La prolifération des bars, parfois en violation de la règlementation en vigueur, est pointée du doigt comme l’une des raisons de ces nuisances : « Regardez les quartiers comme Essos, Nkolndongo, Etoa-Meki. Vous verrez que la réglementation n’est pas respectée pour ce qui est de l’ouverture des débits de boisson. Chacun se lève un matin, ouvre son snack-bar sans se demander s’il est en règle ou pas. La distance requise n’est pas respectée. Très souvent, certains misent sur un matériel audio lourd pour aguicher la clientèle. Dans des coins pareils, si vous avez 4 bars animés, ça devient du brouhaha assourdissant. C’est ce que nous vivons », se désole Franck Djuiche, enseignant. Les tenants de ces lieux de commerce ne prennent aucune disposition pour limiter la portée sonore. « S’ils avaient même les moyens d’augmenter les zones de propagation, ils le feraient », glisse Armand, vendeur à la criée. Il ajoute : « Vous avez les cars podium qui nous fatiguent au quotidien dans la ville. Tantôt ce sont les entreprises de pari sportif, tantôt les ambulances parfois vides ou la campagne promotionnelle des articles. Nous sommes noyés dans les bruits dévastateurs chaque jour à Yaoundé. Quand il fait alors soleil, vous pouvez piquer une crise. On souffre. Les autorités ne font rien. La loi est violée sous leurs yeux. Parfois, ils sont derrière certaines activités de nuisances sonores ».
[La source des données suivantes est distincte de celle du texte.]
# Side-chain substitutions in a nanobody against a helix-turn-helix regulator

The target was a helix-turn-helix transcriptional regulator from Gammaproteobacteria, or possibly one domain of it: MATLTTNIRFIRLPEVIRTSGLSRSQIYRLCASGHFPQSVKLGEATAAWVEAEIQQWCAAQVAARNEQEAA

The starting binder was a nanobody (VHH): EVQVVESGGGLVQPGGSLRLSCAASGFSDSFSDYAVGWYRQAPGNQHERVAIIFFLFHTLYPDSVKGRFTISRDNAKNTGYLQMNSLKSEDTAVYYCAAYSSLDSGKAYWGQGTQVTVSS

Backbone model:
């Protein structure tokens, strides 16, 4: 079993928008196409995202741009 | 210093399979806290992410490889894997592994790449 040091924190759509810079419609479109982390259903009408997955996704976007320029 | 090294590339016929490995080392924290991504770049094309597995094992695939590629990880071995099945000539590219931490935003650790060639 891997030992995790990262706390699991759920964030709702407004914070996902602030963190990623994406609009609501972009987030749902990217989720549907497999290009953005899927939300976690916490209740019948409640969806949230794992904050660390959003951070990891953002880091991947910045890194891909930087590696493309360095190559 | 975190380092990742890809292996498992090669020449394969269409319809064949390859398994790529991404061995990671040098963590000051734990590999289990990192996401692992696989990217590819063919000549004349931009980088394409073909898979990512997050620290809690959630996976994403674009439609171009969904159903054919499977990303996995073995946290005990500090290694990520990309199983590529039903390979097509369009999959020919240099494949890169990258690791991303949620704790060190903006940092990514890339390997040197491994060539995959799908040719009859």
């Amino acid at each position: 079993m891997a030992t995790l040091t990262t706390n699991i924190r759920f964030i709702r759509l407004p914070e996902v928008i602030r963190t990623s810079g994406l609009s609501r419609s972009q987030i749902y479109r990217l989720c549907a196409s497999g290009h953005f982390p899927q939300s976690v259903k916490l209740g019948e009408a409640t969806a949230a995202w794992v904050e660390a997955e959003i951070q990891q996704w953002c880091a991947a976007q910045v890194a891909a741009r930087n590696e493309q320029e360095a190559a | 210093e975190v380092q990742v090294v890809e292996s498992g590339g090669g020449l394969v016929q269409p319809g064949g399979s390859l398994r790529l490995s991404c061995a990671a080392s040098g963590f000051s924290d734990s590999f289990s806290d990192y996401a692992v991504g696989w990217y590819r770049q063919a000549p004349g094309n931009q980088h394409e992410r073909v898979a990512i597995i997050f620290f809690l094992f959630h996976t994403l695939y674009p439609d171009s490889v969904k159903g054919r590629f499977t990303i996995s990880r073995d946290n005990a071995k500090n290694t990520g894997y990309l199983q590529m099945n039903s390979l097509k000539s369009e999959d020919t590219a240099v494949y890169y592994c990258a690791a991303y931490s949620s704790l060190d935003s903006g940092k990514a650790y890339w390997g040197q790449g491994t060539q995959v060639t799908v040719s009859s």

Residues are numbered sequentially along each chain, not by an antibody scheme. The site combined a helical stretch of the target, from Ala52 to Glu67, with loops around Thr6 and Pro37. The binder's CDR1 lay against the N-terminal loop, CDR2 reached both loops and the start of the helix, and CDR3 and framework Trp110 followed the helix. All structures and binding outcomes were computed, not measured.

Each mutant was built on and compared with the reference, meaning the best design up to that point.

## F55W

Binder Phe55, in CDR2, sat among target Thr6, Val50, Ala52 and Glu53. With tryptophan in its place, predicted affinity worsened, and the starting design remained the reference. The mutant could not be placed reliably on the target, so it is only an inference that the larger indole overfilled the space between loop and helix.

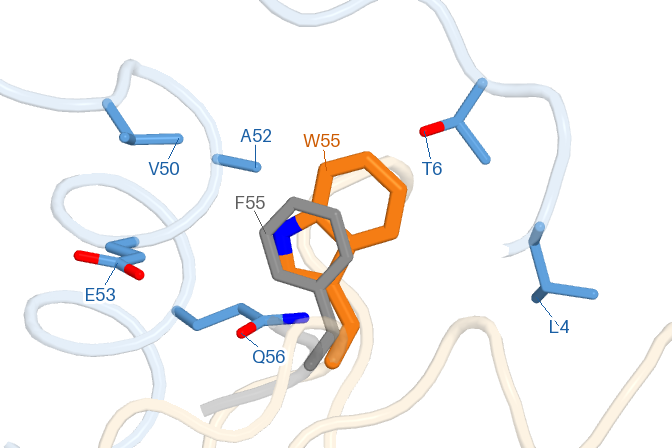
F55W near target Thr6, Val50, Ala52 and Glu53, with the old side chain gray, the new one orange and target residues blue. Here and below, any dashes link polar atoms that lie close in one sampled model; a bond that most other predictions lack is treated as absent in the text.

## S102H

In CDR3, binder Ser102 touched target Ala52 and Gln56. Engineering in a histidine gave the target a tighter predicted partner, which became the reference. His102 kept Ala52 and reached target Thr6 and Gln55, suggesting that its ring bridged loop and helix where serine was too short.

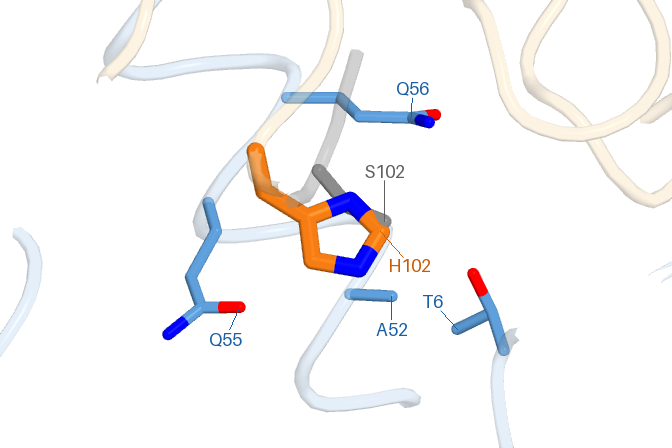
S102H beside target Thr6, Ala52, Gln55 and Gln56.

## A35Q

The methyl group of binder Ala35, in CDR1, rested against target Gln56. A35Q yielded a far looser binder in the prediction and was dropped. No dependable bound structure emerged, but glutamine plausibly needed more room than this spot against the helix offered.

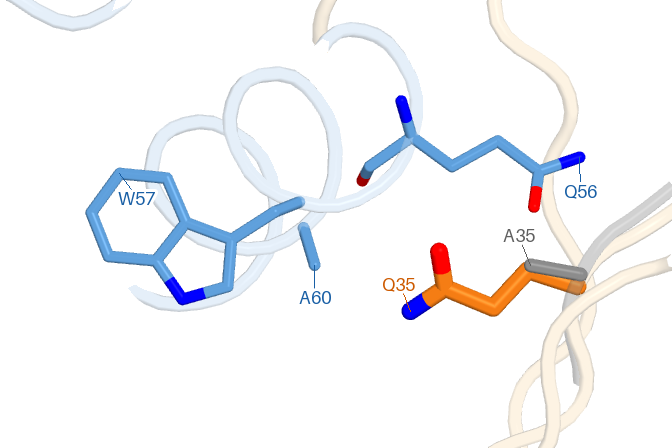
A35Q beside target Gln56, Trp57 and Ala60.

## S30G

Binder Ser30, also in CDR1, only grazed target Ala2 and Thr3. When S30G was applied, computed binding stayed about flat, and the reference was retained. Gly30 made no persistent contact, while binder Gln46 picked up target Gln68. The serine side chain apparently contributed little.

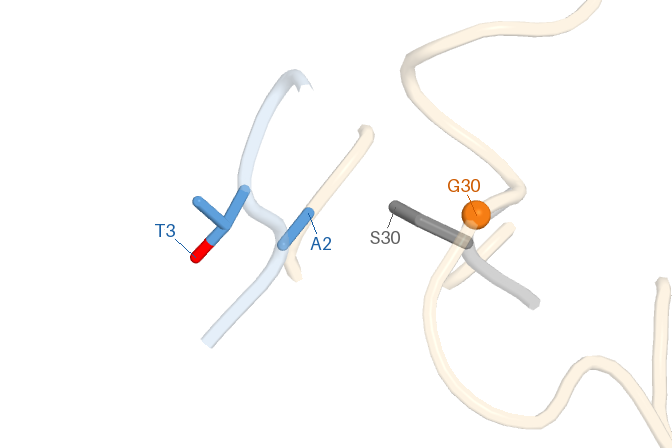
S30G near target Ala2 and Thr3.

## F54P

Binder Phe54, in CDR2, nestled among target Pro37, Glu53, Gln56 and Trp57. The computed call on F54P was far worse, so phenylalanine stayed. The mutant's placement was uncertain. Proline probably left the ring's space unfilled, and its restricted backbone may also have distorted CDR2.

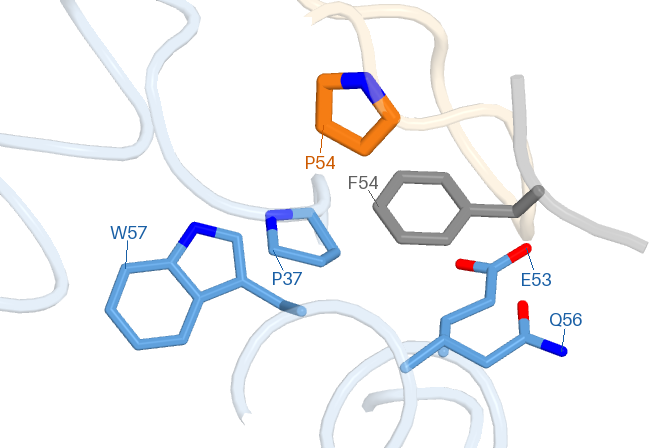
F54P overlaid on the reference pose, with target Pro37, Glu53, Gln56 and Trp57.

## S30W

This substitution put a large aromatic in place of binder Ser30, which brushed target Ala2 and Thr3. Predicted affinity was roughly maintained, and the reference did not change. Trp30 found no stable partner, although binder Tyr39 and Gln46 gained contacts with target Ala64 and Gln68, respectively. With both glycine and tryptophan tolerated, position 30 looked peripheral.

La problématique de la nuisance ou pollution sonore est préoccupante dans la capitale politique. Des familles victimes de ces maux préfèrent avaler leurs nombreuses plaintes question de préserver la cohésion sociale. Selon le sociologue Thaddée Xavier Owona Bidi, la recrudescence des bruits et même la montée en intensité de ceux-ci sont potentiellement liées au phénomène de mutation du lien social urbain. « En effet, les mutations urbaines s’accompagnent par une forme de normalisation du bruit, désormais considéré comme un ‘’son social’’. Ce bruit est concomitamment source et enjeu de coordination urbaine, tout en étant un facteur de conflictualité sociale ». Pour lui, le bruit participe à la définition des ambiances urbaines et son intensification, tout comme sa montée en puissance dans nos grandes villes aujourd’hui sont indissociables de la mutation urbaine actuelle.